By Lisa Daniel
American Forces Press Service
WASHINGTON, March 9, 2012 – The Defense Department today released an implementation plan for cutting energy consumption in military operations.
Officials released a strategy in June outlining the need for energy conservation in military operations. In the plan released today, Defense Secretary Leon E. Panetta reiterates that the department must do its part to reduce U.S. fuel consumption not only to save money, but also to have less reliance on foreign oil and to improve security for U.S. forces who transport fuel into battle spaces.
“Energy security means a reliable, secure and affordable supply of energy for military missions, today and in the future,” the secretary said.
The implementation plan outlines a three-part strategy of reducing the demand for energy, securing diverse options beyond fossil fuels, and building energy security considerations into all military planning.
“This is a question of making sure the whole department is executing this strategy and using energy to support military operations better and interoperable and in a way that supports the whole department better,” said Sharon E. Burke, assistant secretary of defense for operational energy plans and programs.

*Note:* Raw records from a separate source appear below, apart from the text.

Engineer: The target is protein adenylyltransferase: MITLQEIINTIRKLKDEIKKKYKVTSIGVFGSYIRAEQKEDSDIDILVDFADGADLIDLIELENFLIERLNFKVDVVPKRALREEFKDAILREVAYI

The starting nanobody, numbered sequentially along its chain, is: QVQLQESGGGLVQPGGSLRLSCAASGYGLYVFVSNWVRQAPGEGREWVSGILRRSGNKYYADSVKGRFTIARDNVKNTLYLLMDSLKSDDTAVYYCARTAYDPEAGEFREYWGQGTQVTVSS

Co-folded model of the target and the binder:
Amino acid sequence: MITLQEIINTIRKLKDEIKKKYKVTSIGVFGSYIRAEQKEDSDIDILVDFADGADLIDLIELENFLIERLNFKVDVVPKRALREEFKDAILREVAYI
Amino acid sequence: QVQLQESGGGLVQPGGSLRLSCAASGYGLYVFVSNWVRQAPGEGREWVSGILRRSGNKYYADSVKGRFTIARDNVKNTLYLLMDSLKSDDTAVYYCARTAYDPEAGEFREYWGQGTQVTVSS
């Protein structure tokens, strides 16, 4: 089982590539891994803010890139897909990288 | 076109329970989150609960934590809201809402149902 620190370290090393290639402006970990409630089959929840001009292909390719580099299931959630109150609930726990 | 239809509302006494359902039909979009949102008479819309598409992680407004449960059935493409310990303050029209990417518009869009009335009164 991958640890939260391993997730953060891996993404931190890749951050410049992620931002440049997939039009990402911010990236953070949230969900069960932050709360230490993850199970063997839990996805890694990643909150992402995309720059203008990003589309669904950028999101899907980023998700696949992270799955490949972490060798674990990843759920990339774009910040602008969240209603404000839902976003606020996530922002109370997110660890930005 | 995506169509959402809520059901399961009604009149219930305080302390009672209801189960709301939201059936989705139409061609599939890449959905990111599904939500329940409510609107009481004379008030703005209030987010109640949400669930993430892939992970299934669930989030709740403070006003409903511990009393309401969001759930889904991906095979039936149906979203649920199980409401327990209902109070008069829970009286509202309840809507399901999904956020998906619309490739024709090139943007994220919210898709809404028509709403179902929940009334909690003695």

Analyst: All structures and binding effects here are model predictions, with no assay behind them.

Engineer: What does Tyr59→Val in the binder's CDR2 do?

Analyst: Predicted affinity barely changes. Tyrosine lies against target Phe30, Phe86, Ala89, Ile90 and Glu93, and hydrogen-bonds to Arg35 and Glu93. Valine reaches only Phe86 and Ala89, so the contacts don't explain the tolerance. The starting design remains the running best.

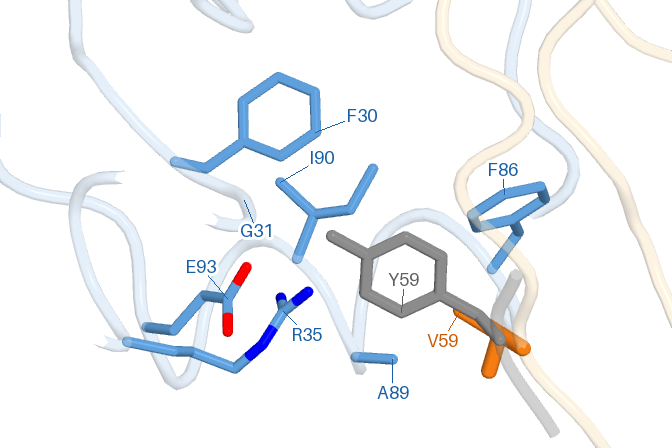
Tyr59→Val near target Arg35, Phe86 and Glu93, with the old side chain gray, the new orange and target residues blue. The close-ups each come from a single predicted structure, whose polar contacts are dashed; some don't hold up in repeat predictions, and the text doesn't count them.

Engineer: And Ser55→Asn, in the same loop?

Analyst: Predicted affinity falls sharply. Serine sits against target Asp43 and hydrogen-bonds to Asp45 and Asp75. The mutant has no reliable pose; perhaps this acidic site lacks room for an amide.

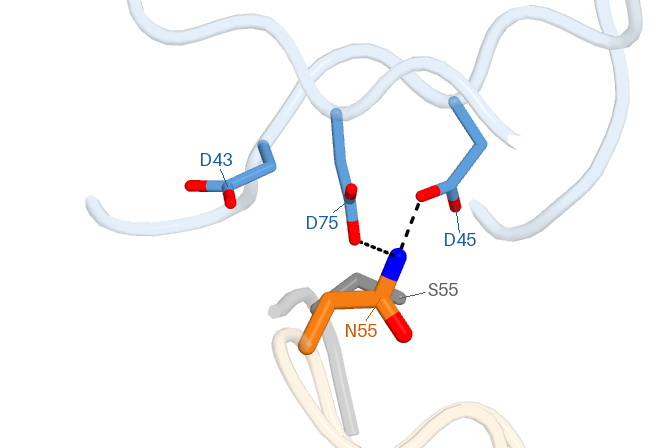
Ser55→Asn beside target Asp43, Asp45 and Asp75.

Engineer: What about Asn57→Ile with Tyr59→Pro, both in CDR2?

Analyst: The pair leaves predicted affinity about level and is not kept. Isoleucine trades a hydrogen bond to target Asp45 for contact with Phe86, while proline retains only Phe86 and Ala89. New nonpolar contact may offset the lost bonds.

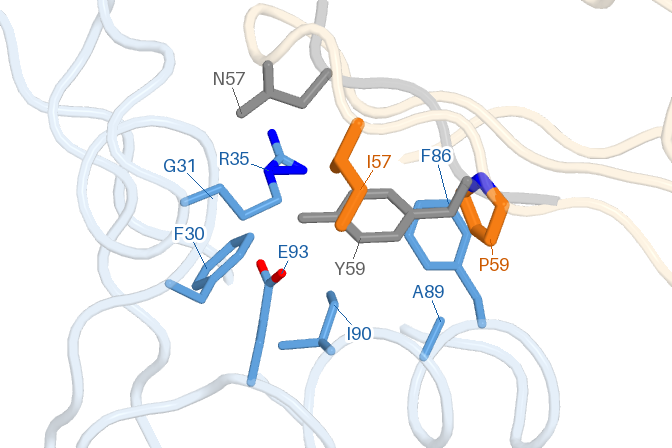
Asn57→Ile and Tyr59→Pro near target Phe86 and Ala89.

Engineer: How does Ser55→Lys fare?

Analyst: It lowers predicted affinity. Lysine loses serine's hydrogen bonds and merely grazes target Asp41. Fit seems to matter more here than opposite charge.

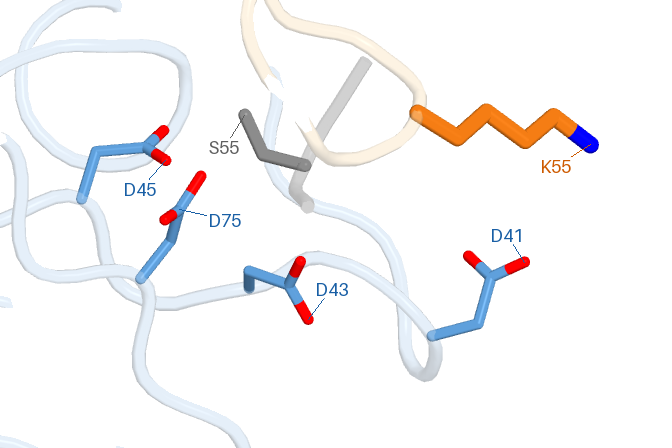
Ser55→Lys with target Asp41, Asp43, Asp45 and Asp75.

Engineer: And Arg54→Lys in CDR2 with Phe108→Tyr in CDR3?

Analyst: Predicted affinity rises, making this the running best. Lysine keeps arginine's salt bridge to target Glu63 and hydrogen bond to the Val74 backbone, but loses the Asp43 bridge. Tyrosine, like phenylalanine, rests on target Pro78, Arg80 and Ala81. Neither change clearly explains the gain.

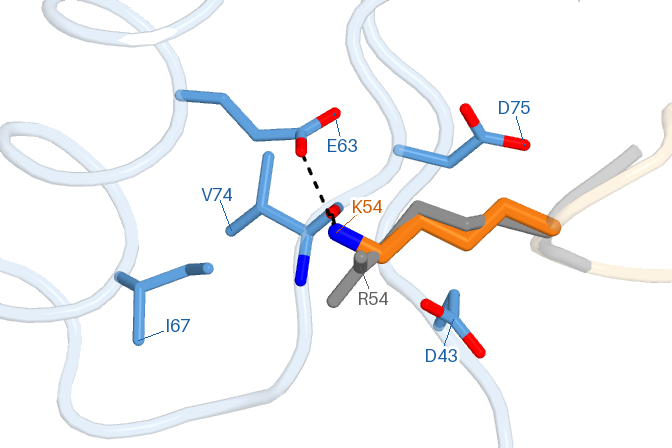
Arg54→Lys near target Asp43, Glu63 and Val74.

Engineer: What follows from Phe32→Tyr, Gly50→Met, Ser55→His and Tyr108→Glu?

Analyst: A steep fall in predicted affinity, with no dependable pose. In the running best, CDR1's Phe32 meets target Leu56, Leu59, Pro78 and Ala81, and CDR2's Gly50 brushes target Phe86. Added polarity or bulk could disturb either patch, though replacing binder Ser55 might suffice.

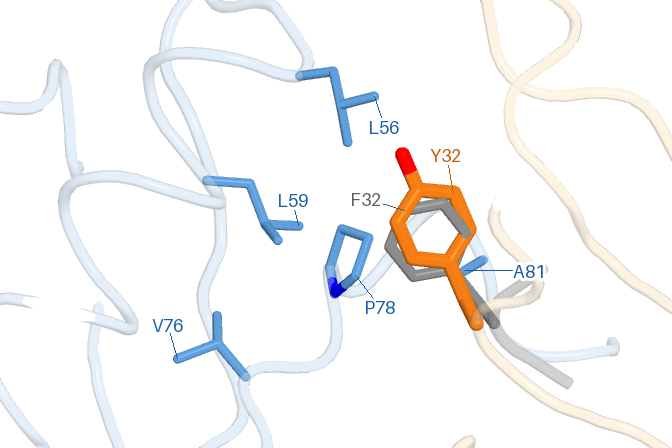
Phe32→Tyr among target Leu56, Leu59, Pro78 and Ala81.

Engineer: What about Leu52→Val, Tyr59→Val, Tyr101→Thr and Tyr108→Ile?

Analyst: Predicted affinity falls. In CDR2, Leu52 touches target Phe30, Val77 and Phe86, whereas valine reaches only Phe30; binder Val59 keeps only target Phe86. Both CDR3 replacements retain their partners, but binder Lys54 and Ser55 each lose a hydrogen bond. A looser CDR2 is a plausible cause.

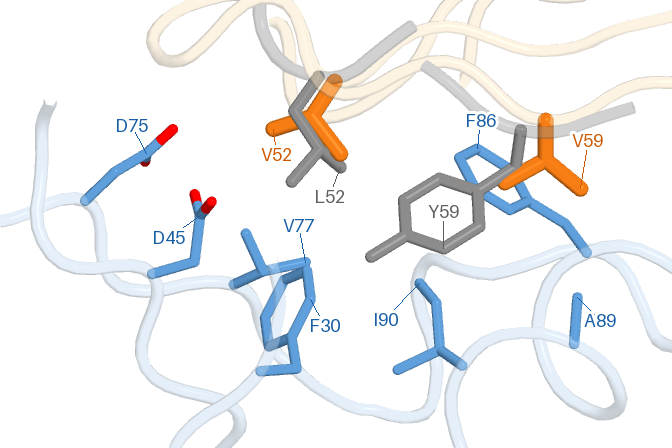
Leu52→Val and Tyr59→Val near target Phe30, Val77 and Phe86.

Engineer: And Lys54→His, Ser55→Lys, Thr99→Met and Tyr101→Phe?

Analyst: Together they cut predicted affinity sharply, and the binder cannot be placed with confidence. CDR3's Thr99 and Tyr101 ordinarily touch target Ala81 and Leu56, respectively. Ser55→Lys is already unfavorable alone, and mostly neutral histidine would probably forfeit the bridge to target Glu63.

The plan creates a Defense Operational Energy Board to oversee the department’s progress. Military services and DOD agencies are to report to the board on their energy consumption last year and projected consumption for the next five years, the plan says. The board will work with the services and agencies on actions needed to improve their consumption baselines.

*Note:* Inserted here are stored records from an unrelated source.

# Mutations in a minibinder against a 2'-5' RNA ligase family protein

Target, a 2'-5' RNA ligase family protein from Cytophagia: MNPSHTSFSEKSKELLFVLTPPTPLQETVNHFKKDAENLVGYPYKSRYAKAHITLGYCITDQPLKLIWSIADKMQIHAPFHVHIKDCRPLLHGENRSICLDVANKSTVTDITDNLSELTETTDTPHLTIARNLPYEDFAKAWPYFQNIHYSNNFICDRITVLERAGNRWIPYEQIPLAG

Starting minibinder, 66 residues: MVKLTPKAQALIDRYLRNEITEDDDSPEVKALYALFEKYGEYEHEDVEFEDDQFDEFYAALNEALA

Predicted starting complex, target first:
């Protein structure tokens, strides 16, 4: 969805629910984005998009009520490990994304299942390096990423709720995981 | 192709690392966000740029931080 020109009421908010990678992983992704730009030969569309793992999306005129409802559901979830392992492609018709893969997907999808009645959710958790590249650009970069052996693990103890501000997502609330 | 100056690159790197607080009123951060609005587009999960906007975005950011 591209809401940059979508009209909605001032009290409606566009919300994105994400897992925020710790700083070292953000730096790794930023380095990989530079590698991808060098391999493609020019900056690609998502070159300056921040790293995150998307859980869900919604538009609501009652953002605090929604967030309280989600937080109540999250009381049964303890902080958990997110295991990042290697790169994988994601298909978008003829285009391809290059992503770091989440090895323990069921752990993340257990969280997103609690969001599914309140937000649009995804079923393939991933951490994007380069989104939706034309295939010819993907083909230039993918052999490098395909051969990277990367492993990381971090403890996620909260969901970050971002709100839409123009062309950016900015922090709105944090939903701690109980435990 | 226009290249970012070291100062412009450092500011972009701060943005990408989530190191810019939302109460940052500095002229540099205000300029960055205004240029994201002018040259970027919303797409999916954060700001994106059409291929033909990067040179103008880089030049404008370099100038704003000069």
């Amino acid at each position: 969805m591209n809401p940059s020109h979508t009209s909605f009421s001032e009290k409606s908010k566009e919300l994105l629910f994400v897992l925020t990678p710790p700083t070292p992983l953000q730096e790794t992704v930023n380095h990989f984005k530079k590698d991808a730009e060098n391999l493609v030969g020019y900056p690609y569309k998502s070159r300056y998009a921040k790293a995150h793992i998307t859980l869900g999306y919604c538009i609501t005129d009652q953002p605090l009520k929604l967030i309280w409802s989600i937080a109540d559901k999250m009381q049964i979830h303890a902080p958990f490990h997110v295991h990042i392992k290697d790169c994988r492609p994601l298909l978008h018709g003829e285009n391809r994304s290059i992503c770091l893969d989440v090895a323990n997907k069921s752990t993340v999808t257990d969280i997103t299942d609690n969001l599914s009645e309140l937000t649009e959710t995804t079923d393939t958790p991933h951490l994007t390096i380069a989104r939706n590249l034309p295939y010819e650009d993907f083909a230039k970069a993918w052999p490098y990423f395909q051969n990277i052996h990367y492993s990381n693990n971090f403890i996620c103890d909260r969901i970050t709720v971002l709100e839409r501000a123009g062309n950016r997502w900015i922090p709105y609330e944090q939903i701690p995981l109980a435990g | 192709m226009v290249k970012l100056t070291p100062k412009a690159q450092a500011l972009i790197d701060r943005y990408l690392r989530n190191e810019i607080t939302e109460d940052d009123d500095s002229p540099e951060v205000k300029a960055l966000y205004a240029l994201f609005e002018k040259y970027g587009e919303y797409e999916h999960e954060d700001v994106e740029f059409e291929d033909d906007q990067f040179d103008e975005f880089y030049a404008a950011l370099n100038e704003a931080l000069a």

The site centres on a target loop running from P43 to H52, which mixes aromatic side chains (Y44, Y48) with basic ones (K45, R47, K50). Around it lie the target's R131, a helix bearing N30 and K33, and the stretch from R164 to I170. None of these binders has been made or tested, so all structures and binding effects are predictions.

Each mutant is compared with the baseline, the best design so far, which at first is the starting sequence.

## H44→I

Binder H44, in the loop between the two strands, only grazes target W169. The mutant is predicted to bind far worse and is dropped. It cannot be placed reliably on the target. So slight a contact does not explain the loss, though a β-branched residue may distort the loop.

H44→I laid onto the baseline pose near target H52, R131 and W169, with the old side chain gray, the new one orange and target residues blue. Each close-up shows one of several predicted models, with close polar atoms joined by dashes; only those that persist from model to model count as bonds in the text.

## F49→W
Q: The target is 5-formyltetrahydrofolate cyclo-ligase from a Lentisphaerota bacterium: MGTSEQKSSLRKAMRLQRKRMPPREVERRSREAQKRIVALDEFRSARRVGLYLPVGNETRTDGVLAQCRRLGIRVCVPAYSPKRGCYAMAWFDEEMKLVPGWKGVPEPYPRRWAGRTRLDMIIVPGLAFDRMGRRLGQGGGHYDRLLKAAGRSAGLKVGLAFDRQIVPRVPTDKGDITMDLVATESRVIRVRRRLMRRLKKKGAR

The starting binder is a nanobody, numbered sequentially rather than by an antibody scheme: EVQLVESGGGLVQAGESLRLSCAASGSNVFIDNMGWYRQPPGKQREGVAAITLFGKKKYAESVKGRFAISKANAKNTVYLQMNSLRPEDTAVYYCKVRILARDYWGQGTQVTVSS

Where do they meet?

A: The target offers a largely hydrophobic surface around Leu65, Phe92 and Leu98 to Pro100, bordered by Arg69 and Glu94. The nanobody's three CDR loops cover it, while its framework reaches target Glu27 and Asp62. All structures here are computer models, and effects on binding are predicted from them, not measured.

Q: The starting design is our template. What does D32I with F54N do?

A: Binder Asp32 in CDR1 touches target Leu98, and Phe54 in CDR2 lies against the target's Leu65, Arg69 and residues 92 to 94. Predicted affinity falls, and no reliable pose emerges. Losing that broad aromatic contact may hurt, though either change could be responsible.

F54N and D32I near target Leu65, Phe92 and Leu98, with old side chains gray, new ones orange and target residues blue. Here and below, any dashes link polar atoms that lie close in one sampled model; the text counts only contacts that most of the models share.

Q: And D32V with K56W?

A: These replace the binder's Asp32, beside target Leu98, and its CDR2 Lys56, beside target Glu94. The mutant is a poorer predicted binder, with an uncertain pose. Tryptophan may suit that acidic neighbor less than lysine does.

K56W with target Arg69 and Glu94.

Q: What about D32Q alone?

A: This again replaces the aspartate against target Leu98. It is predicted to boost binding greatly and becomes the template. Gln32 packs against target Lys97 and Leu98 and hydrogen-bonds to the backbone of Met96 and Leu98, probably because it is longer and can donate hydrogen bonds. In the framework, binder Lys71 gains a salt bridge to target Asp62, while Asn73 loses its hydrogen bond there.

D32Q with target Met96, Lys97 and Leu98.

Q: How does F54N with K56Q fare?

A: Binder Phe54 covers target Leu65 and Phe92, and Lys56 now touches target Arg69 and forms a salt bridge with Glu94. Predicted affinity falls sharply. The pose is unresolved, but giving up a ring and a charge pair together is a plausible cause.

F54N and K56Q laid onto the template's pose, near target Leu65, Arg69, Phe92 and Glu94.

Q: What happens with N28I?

The services have reported goals for:
— The Army to have 16 “Net Zero” installations by 2020 and 25 by 2030 — installations that do not use more energy or water than they produce and reduce waste by recycling;
— The Navy to reduce fuel consumption afloat by 15 percent by 2020;
— The Air Force to increase aviation energy efficiency by 10 percent by 2020; and
— The Marine Corps to increase energy efficiency on the battlefield by 50 percent by 2025, and, as a result, reduce daily fuel consumption per Marine by 50 percent in the same time.

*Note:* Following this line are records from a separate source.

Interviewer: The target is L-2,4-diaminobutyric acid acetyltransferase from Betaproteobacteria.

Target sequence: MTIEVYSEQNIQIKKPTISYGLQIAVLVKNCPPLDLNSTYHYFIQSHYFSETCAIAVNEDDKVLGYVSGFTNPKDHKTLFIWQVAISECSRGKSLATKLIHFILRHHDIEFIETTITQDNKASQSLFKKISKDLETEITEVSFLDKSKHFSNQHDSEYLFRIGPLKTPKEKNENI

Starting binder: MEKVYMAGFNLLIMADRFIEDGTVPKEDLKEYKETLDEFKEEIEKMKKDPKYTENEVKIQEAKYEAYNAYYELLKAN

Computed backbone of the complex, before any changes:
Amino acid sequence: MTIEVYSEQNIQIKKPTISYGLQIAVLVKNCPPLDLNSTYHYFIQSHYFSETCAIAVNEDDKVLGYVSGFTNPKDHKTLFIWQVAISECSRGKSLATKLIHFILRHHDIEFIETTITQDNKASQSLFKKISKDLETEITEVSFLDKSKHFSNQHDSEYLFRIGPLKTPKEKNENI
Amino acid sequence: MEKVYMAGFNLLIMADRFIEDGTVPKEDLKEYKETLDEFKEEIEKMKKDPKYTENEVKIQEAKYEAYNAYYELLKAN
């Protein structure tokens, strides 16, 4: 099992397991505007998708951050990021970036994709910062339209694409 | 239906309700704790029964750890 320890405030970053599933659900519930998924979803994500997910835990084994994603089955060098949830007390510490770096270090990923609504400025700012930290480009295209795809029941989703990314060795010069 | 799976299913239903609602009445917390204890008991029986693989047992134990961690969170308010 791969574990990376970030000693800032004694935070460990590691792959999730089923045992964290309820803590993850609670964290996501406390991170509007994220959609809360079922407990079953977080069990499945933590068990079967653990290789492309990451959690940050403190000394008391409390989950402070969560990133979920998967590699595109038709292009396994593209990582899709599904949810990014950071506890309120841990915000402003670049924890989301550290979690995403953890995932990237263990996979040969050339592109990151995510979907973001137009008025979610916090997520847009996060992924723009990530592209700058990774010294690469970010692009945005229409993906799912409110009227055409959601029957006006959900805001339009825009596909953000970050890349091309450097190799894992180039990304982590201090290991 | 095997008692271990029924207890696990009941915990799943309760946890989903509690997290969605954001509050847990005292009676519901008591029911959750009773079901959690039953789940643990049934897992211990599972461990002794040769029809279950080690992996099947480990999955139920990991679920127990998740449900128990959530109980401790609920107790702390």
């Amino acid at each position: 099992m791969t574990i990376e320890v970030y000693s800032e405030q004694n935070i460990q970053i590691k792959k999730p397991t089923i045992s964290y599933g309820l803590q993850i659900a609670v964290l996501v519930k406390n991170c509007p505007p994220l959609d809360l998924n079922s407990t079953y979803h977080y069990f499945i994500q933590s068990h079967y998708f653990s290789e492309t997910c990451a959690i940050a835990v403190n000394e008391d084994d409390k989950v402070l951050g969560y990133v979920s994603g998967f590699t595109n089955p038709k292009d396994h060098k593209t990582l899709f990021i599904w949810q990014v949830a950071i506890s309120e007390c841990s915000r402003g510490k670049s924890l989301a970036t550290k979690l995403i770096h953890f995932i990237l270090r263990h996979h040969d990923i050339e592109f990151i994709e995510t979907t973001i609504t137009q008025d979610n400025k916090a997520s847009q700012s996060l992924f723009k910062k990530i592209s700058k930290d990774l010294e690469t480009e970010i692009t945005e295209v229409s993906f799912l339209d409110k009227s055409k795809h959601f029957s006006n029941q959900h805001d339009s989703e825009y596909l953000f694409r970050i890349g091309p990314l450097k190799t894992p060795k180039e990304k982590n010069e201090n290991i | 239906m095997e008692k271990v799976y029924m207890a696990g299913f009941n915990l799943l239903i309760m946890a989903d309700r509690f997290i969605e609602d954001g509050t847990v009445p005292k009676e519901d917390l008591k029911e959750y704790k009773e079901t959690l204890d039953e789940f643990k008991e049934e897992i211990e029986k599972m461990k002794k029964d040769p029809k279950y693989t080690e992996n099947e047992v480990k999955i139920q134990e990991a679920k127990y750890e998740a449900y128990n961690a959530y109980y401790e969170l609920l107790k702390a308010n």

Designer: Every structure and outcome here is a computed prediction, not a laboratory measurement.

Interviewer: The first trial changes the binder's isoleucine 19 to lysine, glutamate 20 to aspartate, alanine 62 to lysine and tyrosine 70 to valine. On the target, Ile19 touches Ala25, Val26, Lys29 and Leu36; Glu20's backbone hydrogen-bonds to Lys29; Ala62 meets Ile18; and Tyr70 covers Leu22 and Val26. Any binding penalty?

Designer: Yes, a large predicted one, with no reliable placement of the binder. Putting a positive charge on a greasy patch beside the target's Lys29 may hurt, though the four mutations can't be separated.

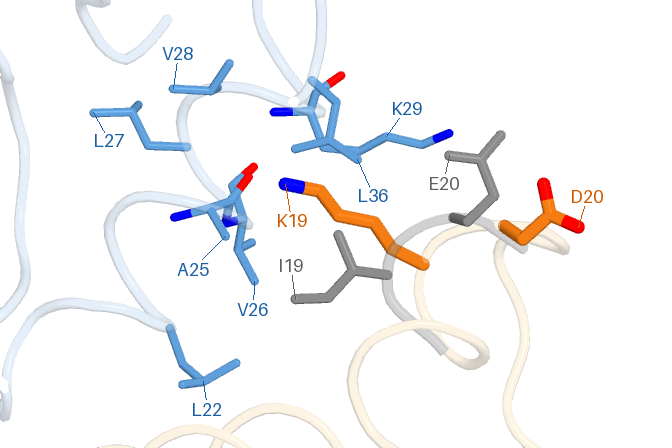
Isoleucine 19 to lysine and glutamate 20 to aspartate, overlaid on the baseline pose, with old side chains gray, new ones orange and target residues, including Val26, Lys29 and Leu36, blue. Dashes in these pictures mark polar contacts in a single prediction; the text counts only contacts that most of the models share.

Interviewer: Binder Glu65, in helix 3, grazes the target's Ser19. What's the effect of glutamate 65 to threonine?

The combatant commands will then report to the board on how they guide their forces to improve energy performance and efficiency, such as the ability to field fuel quickly and the use of alternative energy technologies.
The board is to develop departmentwide energy performance metrics in consultation with the DOD components and based on consumption baselines.
The assistant secretary of defense for research and engineering is to assess the department’s gaps in energy science and technology and report recommendations to the board.
The plan also calls for:
— Improving operational energy security at fixed installations;
— Promoting the development of alternative fuels;
— Incorporating energy security considerations into requirements and acquisitions; and
— Adapting policy, doctrine, military education and combatant command activities to support reduced demand of energy.
“Even though the strategy and implementation plan is new,” Burke said, “the department has been making progress for some time in using less energy more fight for less fuel. We haven’t been standing still on this.”
Soldiers and Marines have reduced their energy consumption in Afghanistan by using solar rechargeable batteries, solar microgrids, more efficient tents and better fixed shelters, Burke said. Also, she added, the Army is using generators at its forward operating bases that are 20 percent more efficient, and become even more efficient by being wired together. The Navy, too, has made good progress by incorporating energy considerations into its acquisitions process, Burke said.
Less demand for energy and more conservation lessens the risk to troops to transport fuel through battle zones, she said.
“When you’re focused on the fight, the most important thing is that the energy be there — and that’s how it should be,” Burke said. “But people also are beginning to understand there is a cost to using and moving that much fuel.”
Stateside, Fort Bliss, Texas, and Fort Carson, Colo., as well as the Oregon National Guard, are showing progress toward the Army’s Net Zero goal, the plan released today says.
“There’s a lot of good things going on, and a lot more needs to happen,” Burke said. The department’s energy conservation effort, she added, is both a challenge and an opportunity. “Energy … shapes our missions, and we can shape it,” she said.
As part of the implementation plan, Panetta wrote that the rising global demand for energy, changing geopolitics and new threats will make the cost and availability of energy even less certain in the future.
“Energy security is an imperative our economic well-being and international interests depend on it,” he said.